Wednesday, October 16, 2013

The Limits of Realism


            Watching an episode of Elementary recently, I perked up when it got to a scene where the detectives were visiting a witness who had just emerged from a coma after being shot by a multiple killer. Sherlock Holmes had already deduced the identity of the killer and the detective in the hospital room whipped out a photo of the perp and held it up, at which the guy in the hospital bed pointed to it and said “Yeah …”
            So not right.
            Also not so big a deal.
            It wasn’t right because any competent defense attorney could have raised questions about the identification; the victim was essentially asked a leading question of the type not allowed in court. That’s one of the reasons most modern police departments seeking an ID from a photo give the witness a half-dozen pictures of potential perps to choose from.

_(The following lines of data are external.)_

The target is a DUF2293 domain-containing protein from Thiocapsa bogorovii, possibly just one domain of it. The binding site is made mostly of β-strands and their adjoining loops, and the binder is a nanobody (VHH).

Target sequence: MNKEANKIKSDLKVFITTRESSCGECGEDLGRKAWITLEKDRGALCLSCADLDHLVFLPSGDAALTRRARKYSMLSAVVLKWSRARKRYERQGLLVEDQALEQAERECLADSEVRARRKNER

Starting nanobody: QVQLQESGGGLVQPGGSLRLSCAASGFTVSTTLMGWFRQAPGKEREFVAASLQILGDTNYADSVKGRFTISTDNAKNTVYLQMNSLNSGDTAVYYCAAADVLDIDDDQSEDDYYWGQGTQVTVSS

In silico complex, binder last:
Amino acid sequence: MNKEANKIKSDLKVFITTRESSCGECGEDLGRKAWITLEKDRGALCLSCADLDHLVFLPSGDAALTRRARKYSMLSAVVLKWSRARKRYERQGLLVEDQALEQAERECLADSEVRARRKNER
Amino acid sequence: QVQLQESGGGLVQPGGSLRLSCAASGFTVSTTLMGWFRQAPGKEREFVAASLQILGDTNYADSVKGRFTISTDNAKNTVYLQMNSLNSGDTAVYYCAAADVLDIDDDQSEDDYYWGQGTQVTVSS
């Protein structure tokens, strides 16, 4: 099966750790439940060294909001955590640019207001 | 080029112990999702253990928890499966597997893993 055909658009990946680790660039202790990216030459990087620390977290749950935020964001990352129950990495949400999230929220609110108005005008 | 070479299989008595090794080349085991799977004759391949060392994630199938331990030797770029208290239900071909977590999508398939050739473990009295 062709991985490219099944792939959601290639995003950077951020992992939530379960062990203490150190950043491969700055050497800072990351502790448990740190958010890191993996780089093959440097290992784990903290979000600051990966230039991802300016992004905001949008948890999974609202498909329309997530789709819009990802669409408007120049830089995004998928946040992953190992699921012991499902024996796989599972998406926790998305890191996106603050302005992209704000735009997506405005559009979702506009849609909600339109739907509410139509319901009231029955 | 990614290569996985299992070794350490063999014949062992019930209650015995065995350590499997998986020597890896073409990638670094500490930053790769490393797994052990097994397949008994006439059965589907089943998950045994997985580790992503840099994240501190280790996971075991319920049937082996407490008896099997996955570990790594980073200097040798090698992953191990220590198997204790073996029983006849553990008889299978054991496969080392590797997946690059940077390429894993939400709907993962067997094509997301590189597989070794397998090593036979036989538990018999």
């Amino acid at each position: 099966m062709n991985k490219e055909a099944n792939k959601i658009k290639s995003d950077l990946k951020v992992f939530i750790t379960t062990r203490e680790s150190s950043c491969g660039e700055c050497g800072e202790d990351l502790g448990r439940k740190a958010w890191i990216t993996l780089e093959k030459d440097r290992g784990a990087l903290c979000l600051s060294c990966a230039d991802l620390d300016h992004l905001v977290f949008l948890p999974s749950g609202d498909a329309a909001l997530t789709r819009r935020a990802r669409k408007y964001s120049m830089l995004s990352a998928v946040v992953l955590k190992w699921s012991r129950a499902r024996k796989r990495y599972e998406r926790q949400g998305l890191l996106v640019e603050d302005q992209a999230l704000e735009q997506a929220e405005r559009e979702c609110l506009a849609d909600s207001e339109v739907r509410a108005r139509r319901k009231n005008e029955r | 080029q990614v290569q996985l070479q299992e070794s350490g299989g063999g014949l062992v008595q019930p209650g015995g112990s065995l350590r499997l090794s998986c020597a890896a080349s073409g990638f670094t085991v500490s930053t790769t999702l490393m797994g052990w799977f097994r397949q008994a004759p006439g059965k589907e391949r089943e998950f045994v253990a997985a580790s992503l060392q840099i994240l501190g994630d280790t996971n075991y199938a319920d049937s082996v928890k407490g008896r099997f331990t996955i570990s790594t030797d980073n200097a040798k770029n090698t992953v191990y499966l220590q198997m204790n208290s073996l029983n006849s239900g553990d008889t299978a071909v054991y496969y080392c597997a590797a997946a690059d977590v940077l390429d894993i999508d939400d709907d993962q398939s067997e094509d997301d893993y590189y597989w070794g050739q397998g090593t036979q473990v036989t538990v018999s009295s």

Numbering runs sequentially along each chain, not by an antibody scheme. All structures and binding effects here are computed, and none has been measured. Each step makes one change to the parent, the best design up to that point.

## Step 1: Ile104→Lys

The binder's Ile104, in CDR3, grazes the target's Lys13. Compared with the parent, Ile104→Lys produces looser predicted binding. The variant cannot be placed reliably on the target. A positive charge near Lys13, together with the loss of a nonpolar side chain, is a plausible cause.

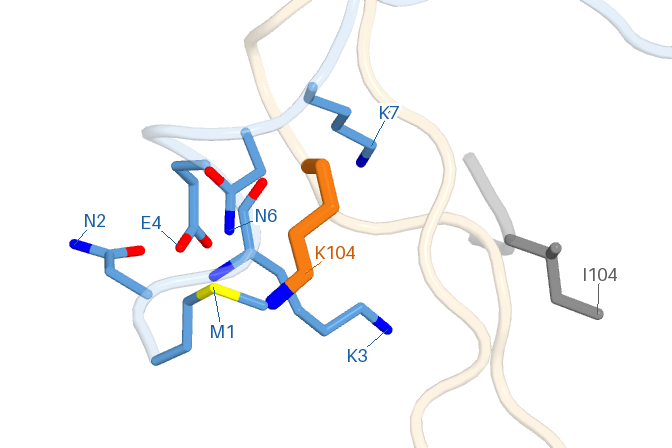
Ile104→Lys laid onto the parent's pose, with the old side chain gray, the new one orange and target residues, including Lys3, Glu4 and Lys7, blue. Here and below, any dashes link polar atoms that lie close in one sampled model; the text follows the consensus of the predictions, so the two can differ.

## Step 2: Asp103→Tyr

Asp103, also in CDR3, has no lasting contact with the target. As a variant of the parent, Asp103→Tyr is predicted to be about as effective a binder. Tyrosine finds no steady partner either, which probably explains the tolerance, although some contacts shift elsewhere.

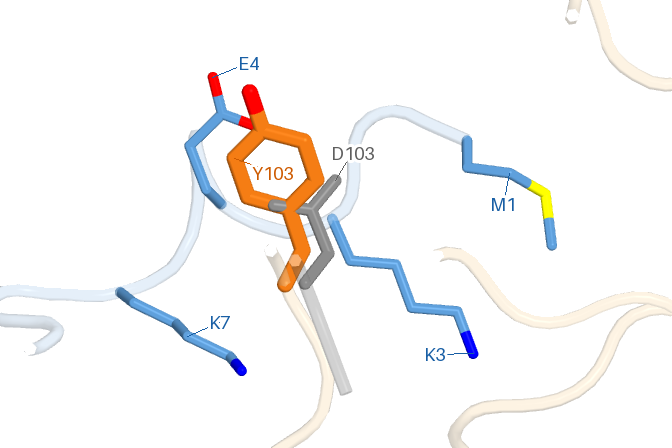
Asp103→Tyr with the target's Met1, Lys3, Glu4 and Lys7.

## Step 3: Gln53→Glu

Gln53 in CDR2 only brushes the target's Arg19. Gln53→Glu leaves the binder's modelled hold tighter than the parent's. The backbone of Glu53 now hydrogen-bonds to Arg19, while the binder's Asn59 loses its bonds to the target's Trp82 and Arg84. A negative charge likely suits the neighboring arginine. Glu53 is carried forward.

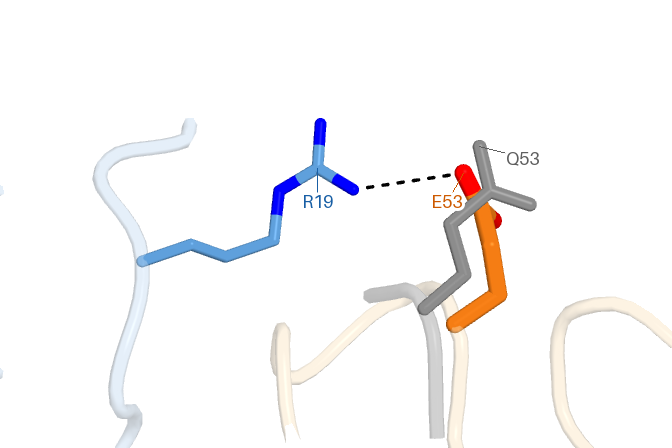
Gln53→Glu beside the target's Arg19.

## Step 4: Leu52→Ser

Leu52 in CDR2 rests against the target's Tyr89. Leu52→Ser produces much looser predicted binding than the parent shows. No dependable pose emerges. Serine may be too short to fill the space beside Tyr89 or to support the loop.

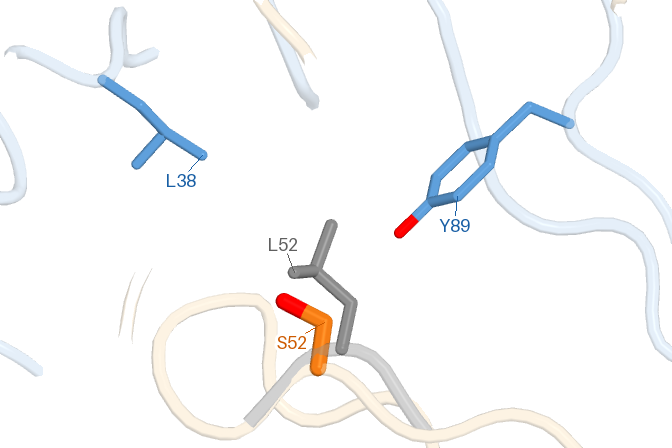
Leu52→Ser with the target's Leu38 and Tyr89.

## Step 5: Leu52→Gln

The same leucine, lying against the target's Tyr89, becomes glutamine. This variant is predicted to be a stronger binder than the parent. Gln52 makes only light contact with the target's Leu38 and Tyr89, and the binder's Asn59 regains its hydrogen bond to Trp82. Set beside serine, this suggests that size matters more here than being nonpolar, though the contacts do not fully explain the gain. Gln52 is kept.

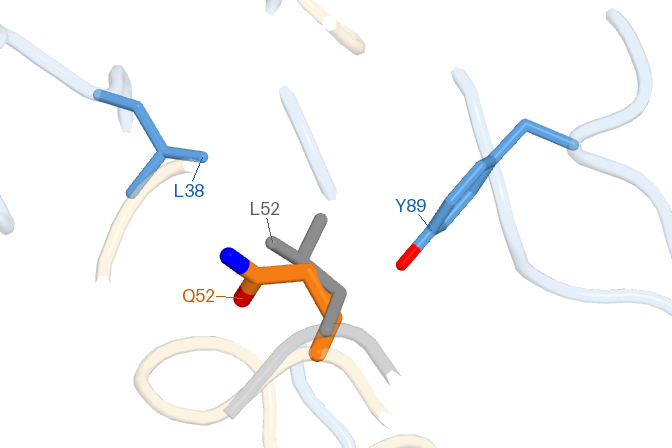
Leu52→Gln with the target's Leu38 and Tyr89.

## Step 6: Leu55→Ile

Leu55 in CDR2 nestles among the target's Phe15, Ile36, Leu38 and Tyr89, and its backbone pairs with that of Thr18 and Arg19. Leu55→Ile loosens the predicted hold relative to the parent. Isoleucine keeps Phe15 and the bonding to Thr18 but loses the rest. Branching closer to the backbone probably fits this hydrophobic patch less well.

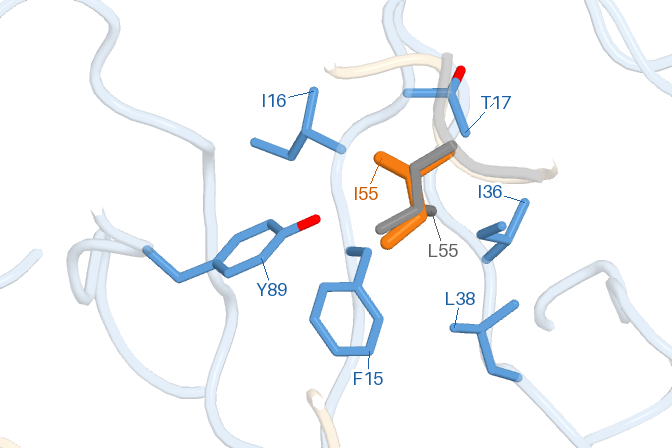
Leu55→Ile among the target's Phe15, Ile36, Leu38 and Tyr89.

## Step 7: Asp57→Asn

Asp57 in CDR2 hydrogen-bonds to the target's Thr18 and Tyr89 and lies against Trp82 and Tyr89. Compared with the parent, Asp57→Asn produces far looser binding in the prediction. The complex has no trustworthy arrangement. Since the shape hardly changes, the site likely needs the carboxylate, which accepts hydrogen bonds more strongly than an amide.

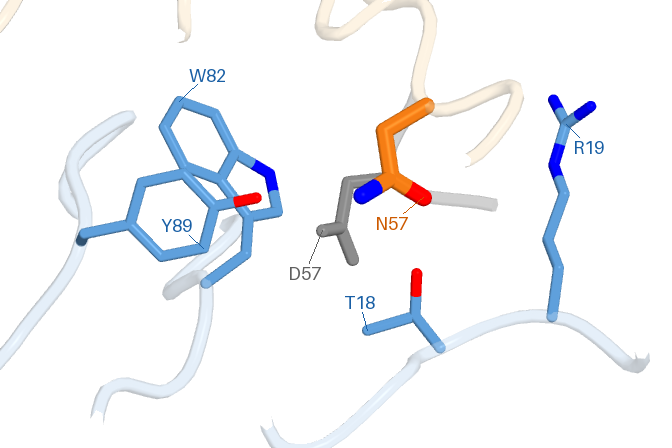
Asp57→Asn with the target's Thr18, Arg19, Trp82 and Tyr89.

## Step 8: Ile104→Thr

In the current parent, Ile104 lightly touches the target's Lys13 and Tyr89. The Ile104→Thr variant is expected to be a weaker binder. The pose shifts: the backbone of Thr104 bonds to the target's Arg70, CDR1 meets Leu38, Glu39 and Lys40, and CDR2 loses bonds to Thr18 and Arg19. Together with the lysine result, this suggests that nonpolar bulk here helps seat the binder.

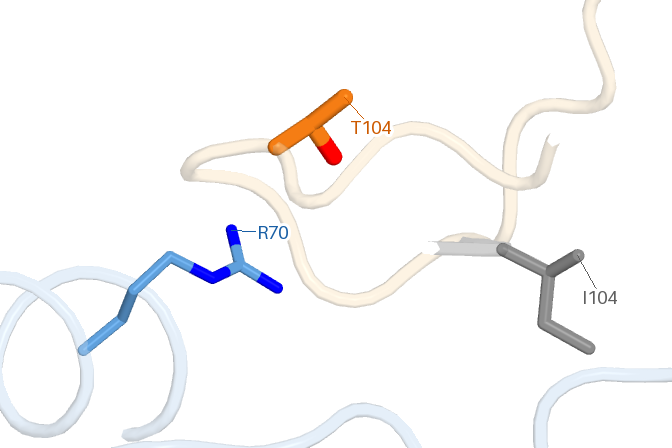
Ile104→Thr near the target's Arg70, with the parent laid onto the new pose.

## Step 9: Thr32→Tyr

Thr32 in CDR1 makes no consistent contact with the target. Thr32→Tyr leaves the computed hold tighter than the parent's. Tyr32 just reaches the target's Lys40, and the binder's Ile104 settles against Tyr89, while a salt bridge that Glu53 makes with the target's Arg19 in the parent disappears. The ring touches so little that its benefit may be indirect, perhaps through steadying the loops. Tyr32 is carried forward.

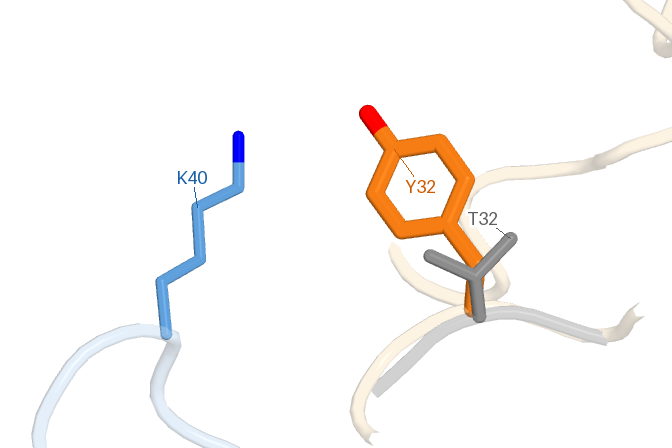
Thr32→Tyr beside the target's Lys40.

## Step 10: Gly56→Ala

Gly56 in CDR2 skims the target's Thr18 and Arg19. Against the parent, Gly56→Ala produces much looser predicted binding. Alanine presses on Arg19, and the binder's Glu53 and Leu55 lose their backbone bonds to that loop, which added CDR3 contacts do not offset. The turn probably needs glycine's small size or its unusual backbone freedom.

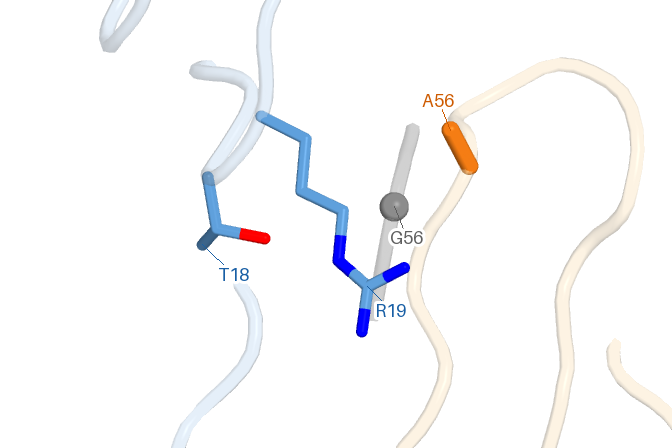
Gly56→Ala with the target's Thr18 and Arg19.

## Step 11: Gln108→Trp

That way the identification does a lot better if the case ever comes to trial.

When a Mistake Doesn’t Hurt Too Much

            On the other hand, the scene occurred in the context of a show in which the basic premise is that the New York City Police Department is using Sherlock Holmes and his associate, Dr. Joan Watson, as consultants on major crimes. Not to put too fine a point on it, but there’s a certain amount of reality avoidance in the show to start with.
            From that perspective, a violation of police procedure for the purpose of wrapping up the story within an hour is at most a minor infraction. Had the scene occurred in a drama that prided itself on being grittily realistic about the details of police work, it would have been a howler.
            Similarly, in the novels of Golden Age writers like Agatha Christie, Dorothy L. Sayers and Josephine Tey, a mistake about the effects of arsenic on the spleen is not a deal-breaker, provided, of course, that the solution to the mystery doesn’t revolve around the reader catching the mistake. Those authors were more concerned with the motives of the suspects, and having one of the suspects behave out of character would be far more serious in their books than getting a scientific detail wrong.

Yielding to the Story

            Nobody who writes a book wants a glaring and laughable mistake in it, and a certain due diligence in that regard is important for all authors. But there are ways of dealing with it other than rigorous research. For example, Catriona McPherson, author of the Dandy Gilver mysteries, said in a newspaper interview that one of the reasons she did a series set in the 1920s was so she wouldn’t have to waste a lot of time learning forensic stuff and writing it into the books. Like Christie, Tey, et. al, she wanted to focus on the characters and situation.
            In the course of doing the final revision for my first mystery, The McHenry Inheritance, I had to make a call in that regard. Re-reading the book, I realized that at one point I had the local sheriff doing something the FBI chief on the scene would surely have done himself. The scene was unrealistic in the same way as the one-photo lineup in Elementary.
            On the other hand, the story was at that point barreling toward its climax, and introducing and developing a new character at that point would have sapped its narrative drive. So, reality be damned, I let the sheriff go ahead and do the FBI chief’s job. When you’re writing fiction, there are times you can’t let the facts get in the way of a good story.